Google’s Schmidt Says Newspapers Must Innovate
On the heels of yesterday’s brouhaha over online misappropriation of AP content, Google CEO Eric Schmidt delivered the closing speech at the Newspaper Association of America’s annual meeting yesterday. Schmidt praised the industry’s importance and efforts at innovation during the early days of the Internet but criticized its subsequent staidness, saying, “It’s obvious to me that the majority of the circulation of a newspaper should be online, rather than printed. There should be five times, 10 times more circulation because there’s no distribution cost.” He added, “I would encourage everybody: think in terms of what your reader wants,” he said. “These are ultimately consumer businesses and if you piss off enough of them, you will not have any more.”
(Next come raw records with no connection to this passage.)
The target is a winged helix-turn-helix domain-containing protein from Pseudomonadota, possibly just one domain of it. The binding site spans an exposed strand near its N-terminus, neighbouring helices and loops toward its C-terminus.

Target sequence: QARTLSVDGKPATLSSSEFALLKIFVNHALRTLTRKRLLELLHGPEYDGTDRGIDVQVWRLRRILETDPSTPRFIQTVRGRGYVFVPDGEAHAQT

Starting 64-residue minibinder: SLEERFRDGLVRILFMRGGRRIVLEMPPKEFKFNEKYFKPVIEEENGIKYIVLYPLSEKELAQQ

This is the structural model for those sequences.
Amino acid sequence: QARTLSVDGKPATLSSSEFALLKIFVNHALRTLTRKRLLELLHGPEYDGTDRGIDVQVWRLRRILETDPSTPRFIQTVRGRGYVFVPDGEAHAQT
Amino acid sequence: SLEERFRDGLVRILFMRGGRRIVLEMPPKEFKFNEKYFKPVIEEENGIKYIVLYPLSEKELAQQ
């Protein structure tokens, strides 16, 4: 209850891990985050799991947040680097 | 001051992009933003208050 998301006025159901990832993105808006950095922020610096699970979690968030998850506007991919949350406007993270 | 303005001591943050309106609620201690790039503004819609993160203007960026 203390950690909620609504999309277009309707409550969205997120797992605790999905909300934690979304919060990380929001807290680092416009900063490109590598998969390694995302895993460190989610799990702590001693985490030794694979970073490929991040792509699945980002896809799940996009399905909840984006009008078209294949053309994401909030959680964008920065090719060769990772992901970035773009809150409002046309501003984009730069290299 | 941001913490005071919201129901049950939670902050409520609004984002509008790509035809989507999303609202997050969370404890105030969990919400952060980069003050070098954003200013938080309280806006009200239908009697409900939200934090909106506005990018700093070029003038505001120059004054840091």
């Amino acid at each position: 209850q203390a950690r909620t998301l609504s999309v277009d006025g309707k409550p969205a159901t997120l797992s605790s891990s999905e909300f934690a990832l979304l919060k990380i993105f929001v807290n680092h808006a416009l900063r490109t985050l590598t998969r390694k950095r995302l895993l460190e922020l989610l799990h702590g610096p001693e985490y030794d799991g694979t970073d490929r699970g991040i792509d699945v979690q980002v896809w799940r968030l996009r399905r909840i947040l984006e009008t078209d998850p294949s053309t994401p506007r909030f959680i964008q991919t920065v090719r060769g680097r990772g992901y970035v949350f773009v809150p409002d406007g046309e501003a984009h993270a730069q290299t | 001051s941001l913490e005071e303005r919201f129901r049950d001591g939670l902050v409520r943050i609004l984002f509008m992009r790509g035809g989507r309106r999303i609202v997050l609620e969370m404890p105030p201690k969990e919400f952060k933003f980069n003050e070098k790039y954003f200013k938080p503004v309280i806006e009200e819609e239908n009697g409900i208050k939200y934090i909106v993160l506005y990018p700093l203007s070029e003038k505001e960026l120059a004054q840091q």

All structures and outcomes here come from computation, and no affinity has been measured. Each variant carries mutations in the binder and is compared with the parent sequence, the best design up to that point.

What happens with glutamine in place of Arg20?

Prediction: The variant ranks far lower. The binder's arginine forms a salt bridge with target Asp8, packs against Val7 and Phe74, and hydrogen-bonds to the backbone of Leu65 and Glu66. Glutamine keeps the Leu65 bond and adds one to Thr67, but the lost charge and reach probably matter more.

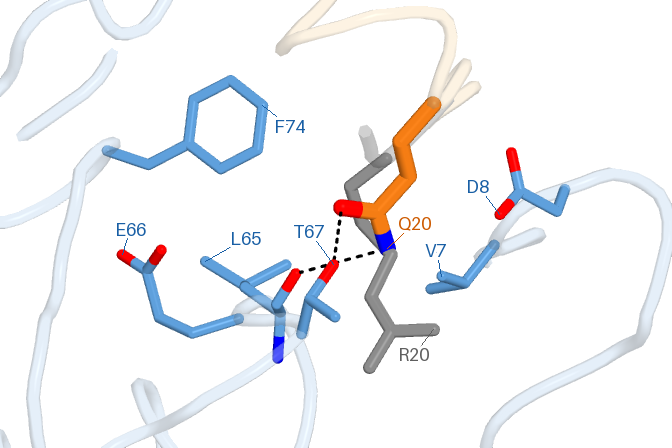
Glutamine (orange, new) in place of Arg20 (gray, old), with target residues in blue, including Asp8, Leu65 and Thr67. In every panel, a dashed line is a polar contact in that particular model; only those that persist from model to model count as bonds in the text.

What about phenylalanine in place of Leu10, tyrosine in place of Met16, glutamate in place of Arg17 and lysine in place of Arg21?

Of the recent AP initiative to track and take legal and legislative action against those sites and services which the AP feels mishandle its content, Schmidt was largely reticent, saying only, “I was a little confused by all the excitement. We at Google have a multimillion-dollar deal with the Associated Press not only to distribute their content but also to host it on our servers.”
It’s hard to believe that the attitude at Google headquarters is really that cavalier. Earlier this week, Wall Street Journal Editor Robert Thomson called Google an “Internet parasite,” sucking the blood (read: money) out of content without absorbing any of the costs. And the Google name has been mentioned by numerous sources as the biggest possible target of the AP’s wrath, “multimillion-dollar deal” notwithstanding. But, then again, public legal battles are nothing new for Google, so perhaps they’ve adopted a steely aegis against the haters. And with 72% search market share in February, according to Hitwise, Google’s naysayers don’t seem to have made any dent in the search engine’s popularity at all.